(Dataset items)
□ □ □ □
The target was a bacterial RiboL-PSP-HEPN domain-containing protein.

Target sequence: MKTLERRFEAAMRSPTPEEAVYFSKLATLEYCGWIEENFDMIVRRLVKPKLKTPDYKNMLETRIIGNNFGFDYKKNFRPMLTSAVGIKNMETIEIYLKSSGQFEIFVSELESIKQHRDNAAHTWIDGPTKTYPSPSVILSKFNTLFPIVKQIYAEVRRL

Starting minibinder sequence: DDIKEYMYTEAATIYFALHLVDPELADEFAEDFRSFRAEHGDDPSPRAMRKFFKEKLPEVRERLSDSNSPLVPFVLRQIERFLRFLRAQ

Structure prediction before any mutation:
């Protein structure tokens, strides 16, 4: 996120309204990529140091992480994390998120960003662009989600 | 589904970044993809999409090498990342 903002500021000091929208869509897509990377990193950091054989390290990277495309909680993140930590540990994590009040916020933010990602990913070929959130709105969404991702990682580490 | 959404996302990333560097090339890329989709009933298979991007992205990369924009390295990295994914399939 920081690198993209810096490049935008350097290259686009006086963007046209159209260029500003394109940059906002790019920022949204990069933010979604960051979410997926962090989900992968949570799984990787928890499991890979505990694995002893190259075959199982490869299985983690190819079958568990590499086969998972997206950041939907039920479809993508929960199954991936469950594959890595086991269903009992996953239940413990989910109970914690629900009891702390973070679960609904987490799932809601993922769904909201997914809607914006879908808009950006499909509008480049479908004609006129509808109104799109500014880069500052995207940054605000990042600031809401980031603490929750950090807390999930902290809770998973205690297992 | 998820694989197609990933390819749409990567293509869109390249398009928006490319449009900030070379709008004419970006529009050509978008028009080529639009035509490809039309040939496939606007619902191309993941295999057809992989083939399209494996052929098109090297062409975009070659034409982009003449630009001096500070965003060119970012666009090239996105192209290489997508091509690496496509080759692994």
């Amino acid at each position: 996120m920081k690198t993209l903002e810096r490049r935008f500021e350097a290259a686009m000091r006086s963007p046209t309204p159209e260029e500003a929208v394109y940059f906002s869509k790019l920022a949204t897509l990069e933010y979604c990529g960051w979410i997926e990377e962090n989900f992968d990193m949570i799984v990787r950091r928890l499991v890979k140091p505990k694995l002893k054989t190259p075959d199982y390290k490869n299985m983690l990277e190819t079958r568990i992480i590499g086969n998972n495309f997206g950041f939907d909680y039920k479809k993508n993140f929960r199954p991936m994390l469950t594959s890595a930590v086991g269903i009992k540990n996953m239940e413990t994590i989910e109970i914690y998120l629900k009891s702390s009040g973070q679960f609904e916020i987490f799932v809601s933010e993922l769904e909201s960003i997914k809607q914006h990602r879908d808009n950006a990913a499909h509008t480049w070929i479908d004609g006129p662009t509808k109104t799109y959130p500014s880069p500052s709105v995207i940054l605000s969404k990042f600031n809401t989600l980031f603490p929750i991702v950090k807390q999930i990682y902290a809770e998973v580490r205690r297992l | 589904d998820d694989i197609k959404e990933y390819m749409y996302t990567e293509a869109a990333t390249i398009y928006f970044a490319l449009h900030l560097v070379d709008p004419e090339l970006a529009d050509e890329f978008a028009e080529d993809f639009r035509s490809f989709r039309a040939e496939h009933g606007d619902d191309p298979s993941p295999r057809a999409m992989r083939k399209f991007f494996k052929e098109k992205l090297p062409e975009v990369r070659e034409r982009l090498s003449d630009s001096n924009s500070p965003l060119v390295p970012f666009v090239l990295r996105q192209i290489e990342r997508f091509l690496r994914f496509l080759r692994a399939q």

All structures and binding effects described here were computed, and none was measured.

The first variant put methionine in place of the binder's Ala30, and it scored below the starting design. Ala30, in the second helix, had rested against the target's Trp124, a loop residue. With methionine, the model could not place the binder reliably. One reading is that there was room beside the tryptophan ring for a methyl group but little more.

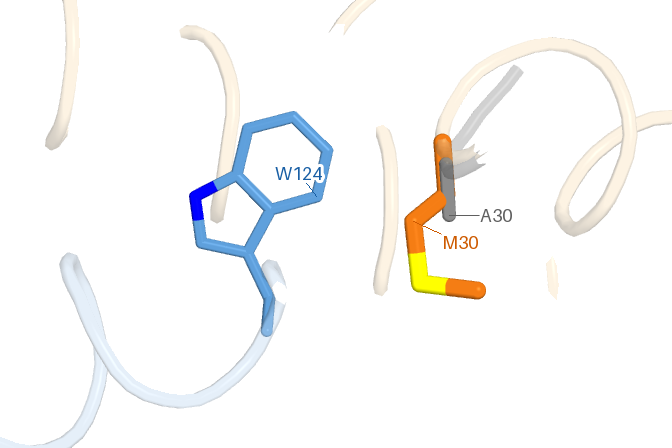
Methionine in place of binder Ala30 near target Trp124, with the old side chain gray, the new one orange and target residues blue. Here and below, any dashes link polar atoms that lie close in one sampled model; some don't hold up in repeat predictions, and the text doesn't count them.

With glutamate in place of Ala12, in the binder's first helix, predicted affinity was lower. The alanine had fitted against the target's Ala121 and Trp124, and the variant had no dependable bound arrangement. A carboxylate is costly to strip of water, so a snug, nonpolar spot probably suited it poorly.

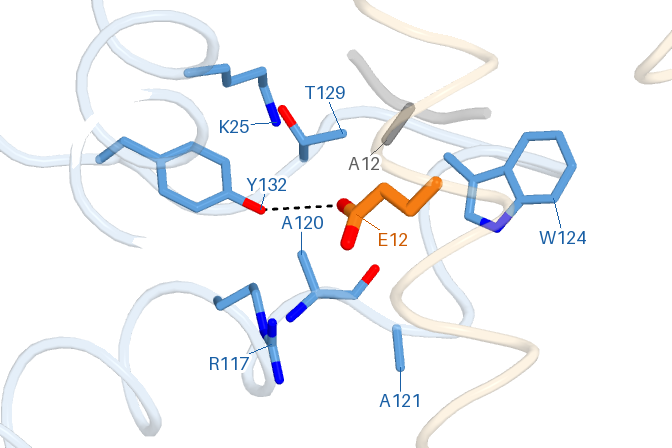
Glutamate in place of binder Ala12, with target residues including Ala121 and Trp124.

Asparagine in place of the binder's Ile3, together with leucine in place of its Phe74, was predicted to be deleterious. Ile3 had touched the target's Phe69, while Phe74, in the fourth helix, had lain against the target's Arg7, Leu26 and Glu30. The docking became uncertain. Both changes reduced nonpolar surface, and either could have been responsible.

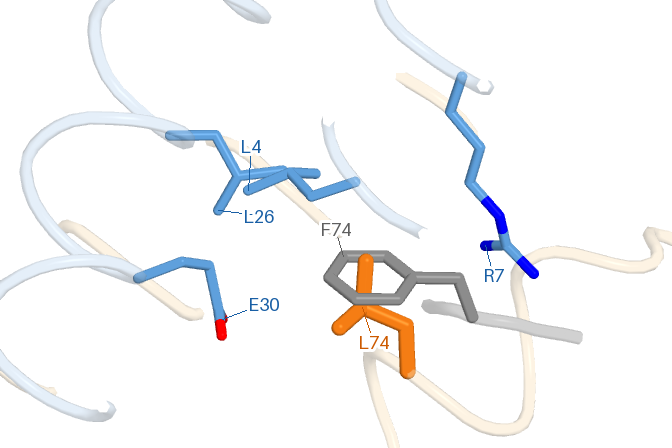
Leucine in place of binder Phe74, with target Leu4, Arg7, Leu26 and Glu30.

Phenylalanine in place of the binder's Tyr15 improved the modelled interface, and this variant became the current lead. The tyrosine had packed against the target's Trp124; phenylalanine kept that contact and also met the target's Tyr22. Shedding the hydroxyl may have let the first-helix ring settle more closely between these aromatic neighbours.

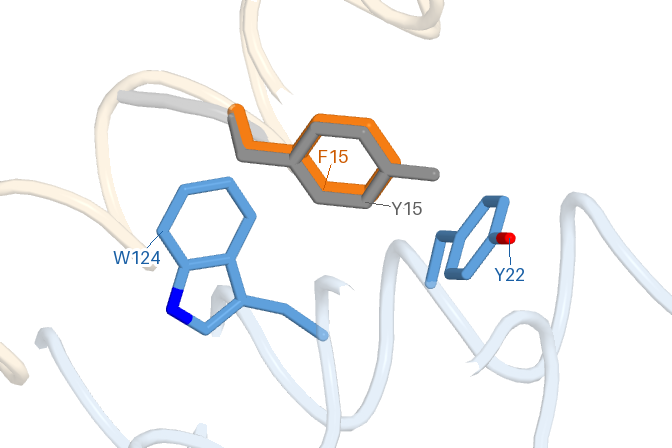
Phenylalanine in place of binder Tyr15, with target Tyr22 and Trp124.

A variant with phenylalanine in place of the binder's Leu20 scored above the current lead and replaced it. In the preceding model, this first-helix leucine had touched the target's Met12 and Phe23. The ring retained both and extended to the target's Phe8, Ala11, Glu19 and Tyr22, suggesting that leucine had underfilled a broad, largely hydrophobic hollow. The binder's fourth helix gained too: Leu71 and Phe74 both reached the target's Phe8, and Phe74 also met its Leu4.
□ □ □ □
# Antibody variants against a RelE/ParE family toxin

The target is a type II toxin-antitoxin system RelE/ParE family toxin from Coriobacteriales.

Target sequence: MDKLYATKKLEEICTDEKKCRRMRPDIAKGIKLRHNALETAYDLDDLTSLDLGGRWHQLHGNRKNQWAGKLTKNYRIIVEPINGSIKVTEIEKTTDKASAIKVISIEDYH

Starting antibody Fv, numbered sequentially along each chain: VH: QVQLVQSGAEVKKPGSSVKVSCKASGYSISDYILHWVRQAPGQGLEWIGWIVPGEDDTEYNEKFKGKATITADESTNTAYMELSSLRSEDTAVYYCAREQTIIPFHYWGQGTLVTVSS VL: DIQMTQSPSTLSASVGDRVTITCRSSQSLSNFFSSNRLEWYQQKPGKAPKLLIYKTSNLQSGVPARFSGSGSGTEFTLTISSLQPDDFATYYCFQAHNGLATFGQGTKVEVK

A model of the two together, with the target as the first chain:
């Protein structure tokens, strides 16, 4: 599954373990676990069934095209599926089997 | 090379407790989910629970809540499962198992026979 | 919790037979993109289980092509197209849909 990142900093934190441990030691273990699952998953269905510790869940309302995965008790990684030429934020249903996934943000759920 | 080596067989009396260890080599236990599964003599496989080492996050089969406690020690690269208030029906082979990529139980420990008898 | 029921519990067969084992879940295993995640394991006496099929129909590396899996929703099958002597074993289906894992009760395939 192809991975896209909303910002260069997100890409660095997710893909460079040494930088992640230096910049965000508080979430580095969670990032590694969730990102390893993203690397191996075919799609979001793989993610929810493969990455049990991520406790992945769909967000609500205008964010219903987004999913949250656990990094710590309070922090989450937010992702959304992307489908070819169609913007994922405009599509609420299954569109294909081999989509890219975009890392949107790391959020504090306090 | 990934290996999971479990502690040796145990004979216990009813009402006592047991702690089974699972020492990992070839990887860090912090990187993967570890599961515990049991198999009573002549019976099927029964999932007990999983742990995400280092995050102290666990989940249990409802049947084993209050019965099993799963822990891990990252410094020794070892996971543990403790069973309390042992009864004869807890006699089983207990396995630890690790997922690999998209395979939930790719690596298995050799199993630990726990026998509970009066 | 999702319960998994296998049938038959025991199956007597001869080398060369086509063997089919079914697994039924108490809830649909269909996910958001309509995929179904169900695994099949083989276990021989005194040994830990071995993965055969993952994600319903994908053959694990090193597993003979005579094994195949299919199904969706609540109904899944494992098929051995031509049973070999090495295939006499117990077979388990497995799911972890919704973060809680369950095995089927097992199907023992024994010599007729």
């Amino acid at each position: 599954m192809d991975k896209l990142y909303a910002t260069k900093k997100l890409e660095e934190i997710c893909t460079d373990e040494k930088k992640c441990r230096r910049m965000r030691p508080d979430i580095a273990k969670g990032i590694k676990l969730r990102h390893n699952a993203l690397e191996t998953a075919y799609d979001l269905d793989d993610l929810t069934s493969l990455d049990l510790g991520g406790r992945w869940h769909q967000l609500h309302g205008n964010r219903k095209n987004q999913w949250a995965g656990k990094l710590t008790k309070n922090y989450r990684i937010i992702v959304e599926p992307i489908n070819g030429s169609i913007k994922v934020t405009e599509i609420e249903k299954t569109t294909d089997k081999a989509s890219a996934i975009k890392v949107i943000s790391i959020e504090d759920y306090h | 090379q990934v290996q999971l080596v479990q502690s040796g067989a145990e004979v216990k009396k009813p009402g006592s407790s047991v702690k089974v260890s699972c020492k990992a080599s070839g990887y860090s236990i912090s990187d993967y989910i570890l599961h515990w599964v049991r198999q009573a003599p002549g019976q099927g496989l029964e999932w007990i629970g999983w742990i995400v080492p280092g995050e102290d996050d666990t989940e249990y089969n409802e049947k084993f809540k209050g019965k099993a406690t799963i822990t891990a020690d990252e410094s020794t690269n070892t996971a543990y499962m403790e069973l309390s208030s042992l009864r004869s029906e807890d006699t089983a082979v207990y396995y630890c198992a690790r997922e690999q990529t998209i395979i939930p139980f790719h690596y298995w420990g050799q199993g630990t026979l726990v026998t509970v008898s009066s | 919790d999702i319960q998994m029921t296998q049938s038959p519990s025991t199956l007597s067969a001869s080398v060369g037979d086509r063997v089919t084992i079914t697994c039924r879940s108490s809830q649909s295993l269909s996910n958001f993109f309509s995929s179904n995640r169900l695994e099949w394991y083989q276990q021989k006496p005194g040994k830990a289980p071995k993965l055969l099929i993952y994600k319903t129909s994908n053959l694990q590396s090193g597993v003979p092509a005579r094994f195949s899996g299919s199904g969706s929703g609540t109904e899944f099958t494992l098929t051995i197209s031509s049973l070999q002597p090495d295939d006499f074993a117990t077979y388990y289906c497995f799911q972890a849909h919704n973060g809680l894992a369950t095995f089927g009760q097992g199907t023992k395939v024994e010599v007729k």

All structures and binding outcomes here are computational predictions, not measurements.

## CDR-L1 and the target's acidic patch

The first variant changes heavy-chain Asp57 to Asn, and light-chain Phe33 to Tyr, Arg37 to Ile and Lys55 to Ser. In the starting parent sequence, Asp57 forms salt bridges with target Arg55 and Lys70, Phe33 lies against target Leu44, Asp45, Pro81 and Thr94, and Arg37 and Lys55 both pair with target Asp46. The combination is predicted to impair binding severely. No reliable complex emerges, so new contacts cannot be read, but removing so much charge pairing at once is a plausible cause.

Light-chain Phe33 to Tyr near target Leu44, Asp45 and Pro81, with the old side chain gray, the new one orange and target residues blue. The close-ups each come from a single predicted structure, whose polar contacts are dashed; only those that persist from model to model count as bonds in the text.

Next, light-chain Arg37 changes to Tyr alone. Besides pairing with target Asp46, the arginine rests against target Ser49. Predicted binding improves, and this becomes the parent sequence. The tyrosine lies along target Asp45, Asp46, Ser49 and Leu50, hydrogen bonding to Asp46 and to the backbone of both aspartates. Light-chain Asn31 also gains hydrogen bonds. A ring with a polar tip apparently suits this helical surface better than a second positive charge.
□ □ □ □
**ASSIGNMENT**
The lines you return should be those above that contain the word "predictions", every one of them.

**ANSWER**
Methionine in place of binder Ala30 near target Trp124, with the old side chain gray, the new one orange and target residues blue. Here and below, any dashes link polar atoms that lie close in one sampled model; some don't hold up in repeat predictions, and the text doesn't count them.
All structures and binding outcomes here are computational predictions, not measurements.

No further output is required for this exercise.